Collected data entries
==*==

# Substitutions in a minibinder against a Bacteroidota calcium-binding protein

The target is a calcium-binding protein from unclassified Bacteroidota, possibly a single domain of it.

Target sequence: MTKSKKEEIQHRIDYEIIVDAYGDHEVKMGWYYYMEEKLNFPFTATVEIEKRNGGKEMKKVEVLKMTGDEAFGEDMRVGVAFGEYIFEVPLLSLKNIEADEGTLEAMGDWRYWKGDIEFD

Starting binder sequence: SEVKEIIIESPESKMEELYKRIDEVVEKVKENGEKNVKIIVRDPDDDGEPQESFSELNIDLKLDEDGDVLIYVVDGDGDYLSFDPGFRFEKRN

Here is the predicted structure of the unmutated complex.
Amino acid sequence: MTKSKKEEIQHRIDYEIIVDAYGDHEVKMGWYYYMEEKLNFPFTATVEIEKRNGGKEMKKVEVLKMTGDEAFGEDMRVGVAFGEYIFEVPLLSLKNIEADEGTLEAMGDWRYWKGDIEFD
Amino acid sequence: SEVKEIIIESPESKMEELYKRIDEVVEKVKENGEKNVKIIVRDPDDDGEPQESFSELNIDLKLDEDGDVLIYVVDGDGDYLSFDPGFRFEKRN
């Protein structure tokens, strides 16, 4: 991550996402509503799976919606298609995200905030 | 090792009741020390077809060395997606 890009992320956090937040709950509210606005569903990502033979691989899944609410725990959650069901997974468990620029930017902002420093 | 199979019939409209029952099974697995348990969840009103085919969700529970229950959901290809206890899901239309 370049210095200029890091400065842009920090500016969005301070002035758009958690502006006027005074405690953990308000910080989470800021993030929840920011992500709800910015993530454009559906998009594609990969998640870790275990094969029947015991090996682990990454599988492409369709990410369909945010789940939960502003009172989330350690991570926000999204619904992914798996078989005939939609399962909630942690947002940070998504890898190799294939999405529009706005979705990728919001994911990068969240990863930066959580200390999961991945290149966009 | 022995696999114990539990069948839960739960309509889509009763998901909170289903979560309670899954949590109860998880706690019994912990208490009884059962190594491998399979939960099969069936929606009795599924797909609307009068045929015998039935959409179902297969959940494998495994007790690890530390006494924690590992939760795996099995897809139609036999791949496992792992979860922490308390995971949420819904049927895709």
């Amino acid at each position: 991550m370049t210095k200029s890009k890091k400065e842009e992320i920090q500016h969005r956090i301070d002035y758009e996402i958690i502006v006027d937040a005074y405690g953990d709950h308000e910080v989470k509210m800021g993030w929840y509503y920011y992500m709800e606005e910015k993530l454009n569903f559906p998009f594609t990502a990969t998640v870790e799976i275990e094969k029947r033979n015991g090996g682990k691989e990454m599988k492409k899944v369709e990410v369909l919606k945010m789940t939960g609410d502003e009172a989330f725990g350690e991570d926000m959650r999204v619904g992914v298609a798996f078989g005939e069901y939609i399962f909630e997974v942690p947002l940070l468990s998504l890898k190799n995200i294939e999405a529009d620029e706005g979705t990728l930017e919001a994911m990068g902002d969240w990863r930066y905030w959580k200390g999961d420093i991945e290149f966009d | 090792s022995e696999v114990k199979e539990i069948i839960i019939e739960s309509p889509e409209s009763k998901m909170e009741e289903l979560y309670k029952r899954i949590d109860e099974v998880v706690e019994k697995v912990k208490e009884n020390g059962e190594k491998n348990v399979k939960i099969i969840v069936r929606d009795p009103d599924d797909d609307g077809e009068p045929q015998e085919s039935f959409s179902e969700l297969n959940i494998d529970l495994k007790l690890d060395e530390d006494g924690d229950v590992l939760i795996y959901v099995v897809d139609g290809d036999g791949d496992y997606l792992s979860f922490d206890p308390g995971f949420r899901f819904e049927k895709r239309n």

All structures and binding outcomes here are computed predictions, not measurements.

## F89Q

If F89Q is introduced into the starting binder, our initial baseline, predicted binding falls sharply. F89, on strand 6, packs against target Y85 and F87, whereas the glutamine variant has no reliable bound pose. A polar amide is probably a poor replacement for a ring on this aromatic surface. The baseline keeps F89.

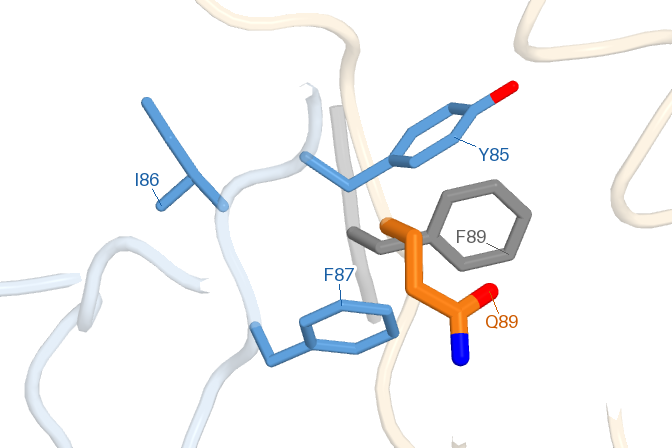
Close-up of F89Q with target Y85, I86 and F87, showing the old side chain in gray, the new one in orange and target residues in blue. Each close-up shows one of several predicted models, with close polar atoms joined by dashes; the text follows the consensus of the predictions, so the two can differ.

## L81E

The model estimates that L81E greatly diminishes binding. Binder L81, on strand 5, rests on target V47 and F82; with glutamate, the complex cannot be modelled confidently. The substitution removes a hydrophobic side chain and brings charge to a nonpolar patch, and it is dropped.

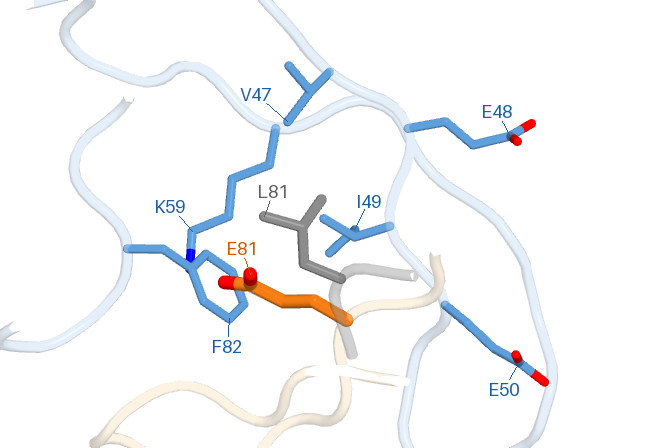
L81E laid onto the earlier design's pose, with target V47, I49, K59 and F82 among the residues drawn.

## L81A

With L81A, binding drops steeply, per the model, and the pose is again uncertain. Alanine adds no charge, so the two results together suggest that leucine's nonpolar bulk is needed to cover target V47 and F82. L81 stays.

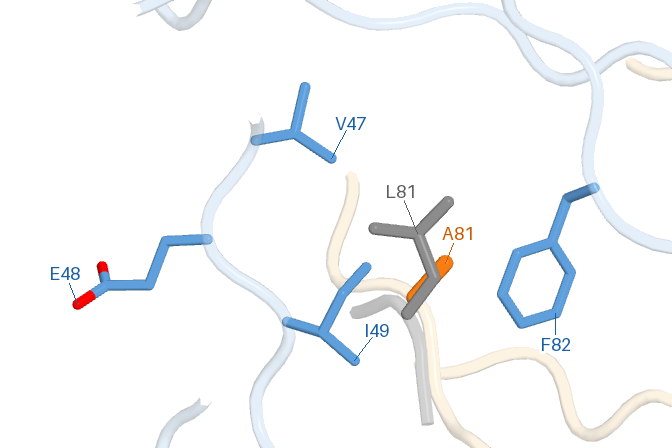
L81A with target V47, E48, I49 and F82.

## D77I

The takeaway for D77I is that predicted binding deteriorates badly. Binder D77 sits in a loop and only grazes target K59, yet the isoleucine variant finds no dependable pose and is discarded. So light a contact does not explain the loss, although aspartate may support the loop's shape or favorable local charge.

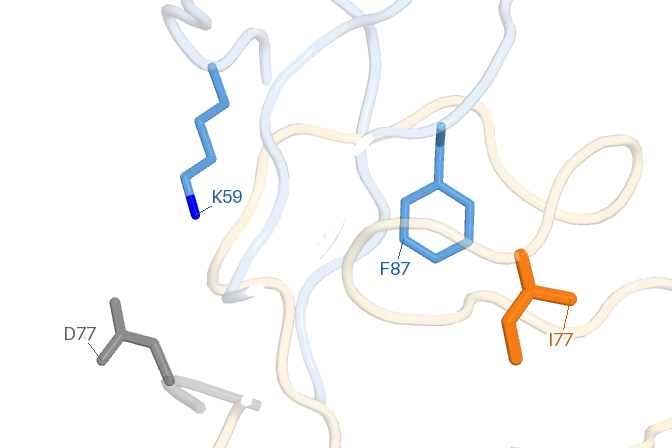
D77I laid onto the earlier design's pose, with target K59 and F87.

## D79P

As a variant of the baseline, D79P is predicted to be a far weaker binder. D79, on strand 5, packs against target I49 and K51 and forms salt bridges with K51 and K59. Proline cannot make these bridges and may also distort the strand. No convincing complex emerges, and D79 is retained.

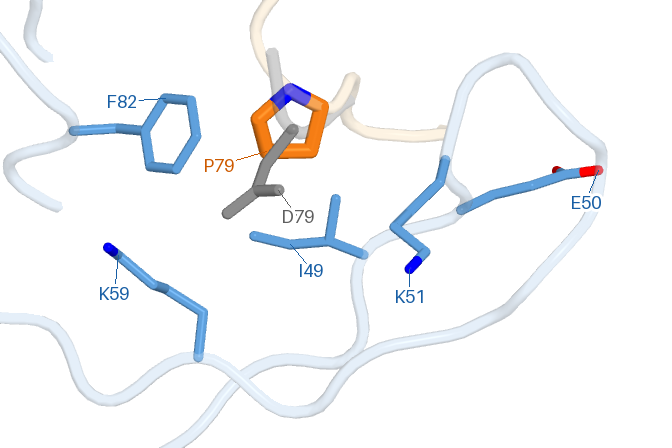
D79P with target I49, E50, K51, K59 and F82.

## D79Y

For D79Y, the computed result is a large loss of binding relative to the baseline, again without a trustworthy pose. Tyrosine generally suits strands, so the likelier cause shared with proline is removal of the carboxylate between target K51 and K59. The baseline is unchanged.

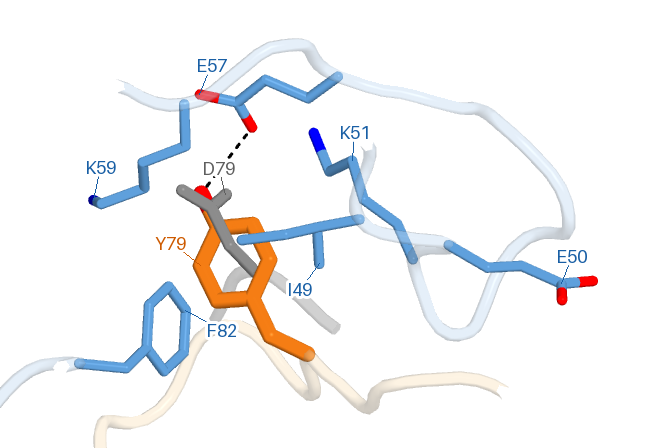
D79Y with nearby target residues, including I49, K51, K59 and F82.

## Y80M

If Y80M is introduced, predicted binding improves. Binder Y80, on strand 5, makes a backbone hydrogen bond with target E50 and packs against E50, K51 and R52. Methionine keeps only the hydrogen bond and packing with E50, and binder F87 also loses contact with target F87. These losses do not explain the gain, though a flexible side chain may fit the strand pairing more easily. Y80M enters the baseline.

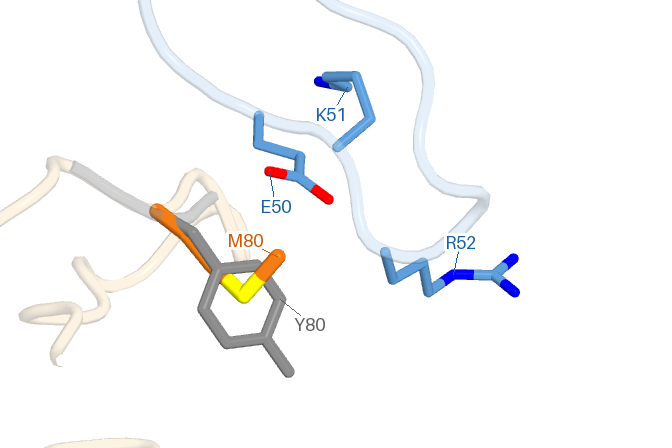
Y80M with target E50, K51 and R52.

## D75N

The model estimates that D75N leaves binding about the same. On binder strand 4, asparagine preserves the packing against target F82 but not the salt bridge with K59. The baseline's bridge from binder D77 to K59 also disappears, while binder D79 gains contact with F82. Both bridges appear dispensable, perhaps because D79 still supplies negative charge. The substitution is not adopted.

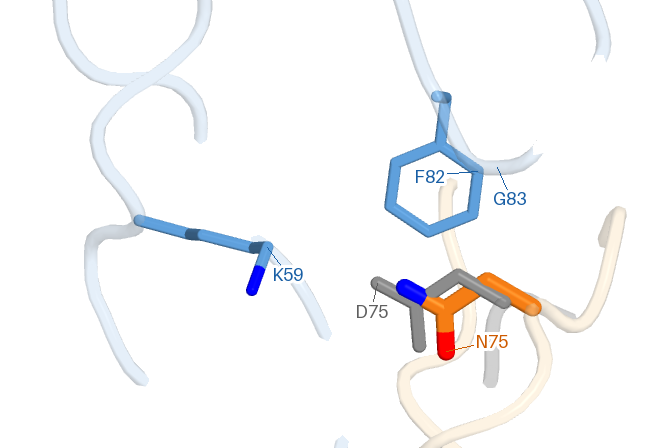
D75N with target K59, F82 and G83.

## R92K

==*==

Directions
Whenever a line of the data holds the string "cannot", pick that line out.

Answer section
The model estimates that L81E greatly diminishes binding. Binder L81, on strand 5, rests on target V47 and F82; with glutamate, the complex cannot be modelled confidently. The substitution removes a hydrophobic side chain and brings charge to a nonpolar patch, and it is dropped.
As a variant of the baseline, D79P is predicted to be a far weaker binder. D79, on strand 5, packs against target I49 and K51 and forms salt bridges with K51 and K59. Proline cannot make these bridges and may also distort the strand. No convincing complex emerges, and D79 is retained.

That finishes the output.